В романе «Люди сороковых годов» (1869), хотя и чувствуется попытка по-своему переписать герценовское «Былое и думы», Писемский все же достаточно объективно относится к «идеалистам» Достославной эпохи. Это выразилось в образе Вихрова, литератора, подвергающегося гонениям властей за свои антикрепостнические высказывания. Но воспроизвести философские и идейные искания сороковых годов объективно и полностью Писемскому не удается. Для этого нужно было стоять самому в центре этих исканий. Несколько пересматривает он свои взгляды на «идеалистов» в романе «В водовороте» (1871). Образ князя Григорова отчасти напоминает образ Вихрова. Аристократ по рождению и демократ по убеждению, Григоров заставляет вспоминать Герцена. Идеализм, готовый перейти к действию, воплощен в героине романа Елене Жиглинской.
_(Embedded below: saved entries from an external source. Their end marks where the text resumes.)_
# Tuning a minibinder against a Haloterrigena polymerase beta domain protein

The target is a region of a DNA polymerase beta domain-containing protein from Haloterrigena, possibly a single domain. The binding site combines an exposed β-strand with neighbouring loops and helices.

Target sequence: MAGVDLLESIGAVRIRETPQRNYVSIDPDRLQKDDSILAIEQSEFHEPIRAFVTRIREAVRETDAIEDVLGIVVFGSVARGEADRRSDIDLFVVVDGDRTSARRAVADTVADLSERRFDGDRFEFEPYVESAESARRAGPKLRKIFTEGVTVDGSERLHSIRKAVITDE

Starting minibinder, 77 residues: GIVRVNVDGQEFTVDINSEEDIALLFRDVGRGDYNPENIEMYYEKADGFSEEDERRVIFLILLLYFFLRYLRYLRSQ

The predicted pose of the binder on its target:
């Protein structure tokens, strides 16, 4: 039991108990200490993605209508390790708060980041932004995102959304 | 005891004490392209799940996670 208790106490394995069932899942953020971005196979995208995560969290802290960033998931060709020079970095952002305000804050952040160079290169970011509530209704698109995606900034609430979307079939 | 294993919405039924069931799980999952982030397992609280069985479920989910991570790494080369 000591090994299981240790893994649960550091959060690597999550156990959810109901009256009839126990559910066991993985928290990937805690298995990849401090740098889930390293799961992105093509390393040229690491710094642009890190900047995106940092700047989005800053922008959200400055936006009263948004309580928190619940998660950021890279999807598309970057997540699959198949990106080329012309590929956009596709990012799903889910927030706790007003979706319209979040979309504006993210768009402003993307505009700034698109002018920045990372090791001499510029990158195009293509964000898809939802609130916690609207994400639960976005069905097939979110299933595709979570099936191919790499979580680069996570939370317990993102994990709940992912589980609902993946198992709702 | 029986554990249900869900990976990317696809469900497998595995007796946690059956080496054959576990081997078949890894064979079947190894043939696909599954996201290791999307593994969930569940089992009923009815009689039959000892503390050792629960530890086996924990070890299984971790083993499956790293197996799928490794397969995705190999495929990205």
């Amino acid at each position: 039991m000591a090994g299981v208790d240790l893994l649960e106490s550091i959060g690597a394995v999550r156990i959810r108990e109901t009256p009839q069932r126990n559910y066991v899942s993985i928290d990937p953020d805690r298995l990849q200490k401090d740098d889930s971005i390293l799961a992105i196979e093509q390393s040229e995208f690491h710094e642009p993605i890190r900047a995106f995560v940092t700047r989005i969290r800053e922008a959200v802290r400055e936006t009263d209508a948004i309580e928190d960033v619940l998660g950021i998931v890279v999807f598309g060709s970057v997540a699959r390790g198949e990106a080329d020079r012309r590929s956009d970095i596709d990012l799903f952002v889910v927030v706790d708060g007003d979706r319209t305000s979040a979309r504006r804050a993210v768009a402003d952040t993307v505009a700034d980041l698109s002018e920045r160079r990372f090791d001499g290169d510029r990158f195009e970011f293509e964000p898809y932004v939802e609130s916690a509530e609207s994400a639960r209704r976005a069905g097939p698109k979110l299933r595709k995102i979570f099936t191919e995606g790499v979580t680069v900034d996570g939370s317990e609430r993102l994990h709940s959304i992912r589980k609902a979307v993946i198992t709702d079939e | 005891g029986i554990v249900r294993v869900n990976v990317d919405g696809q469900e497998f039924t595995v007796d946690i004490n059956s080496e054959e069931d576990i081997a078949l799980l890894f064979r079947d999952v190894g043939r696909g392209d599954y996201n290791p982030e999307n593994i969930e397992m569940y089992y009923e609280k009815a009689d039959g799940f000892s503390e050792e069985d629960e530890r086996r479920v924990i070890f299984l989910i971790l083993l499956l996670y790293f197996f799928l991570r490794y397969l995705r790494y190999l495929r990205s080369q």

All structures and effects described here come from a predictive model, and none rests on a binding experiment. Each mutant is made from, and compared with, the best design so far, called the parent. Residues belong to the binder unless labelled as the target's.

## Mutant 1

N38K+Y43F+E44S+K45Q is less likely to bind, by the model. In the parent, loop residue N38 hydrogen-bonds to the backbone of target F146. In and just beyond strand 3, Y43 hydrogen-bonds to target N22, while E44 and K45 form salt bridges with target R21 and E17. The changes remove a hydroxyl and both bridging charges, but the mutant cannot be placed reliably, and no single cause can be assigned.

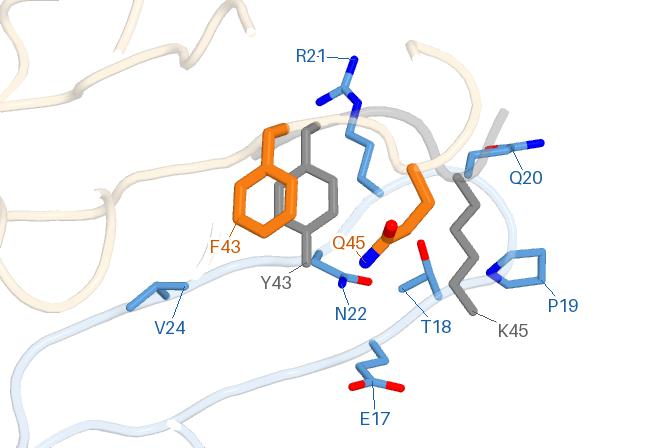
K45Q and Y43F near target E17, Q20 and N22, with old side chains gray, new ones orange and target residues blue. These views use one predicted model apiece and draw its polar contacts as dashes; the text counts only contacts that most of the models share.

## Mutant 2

В романе «Мещане» (1877) Писемский еще яснее намекает на Герцена как на прототипа некоторых своих образов. Герою нового романа Бегушеву он дает имя Александр Иванович, а его первой жене – Наталья. И внешний облик Бегушева – герценовский и говорит он подлинными словами Герцена. Писемского подкупала праведная антибуржуазность Герцена, а в сатирическом романе «Мещане» как раз и изображается укрепившееся в пореформенной России царство «мещан», дельцов, аферистов.

В последнем своем романе «Масоны» (1880) Писемский сам впадает в идеализм: для него отдаленнейшие предшественники Герцена – «масоны» (в романе допускается анахронизм: время действия переносится в 30-40-е годы) – люди светлых исканий добра, братства. Оказывается, нужно было уйти в глубь истории, в далекое прошлое, чтобы оценить благородство усилий передовых людей России, хотевших изменить общественный ее строй, улучшить жизнь народа. Обреченность их усилий не смущает Писемского.

В конце жизни он искренне захотел войти в ту полосу света, которая проходит через всю русскую литературу и русскую общественную мысль и от которой он сам отходил то на одну, то на другую обочину.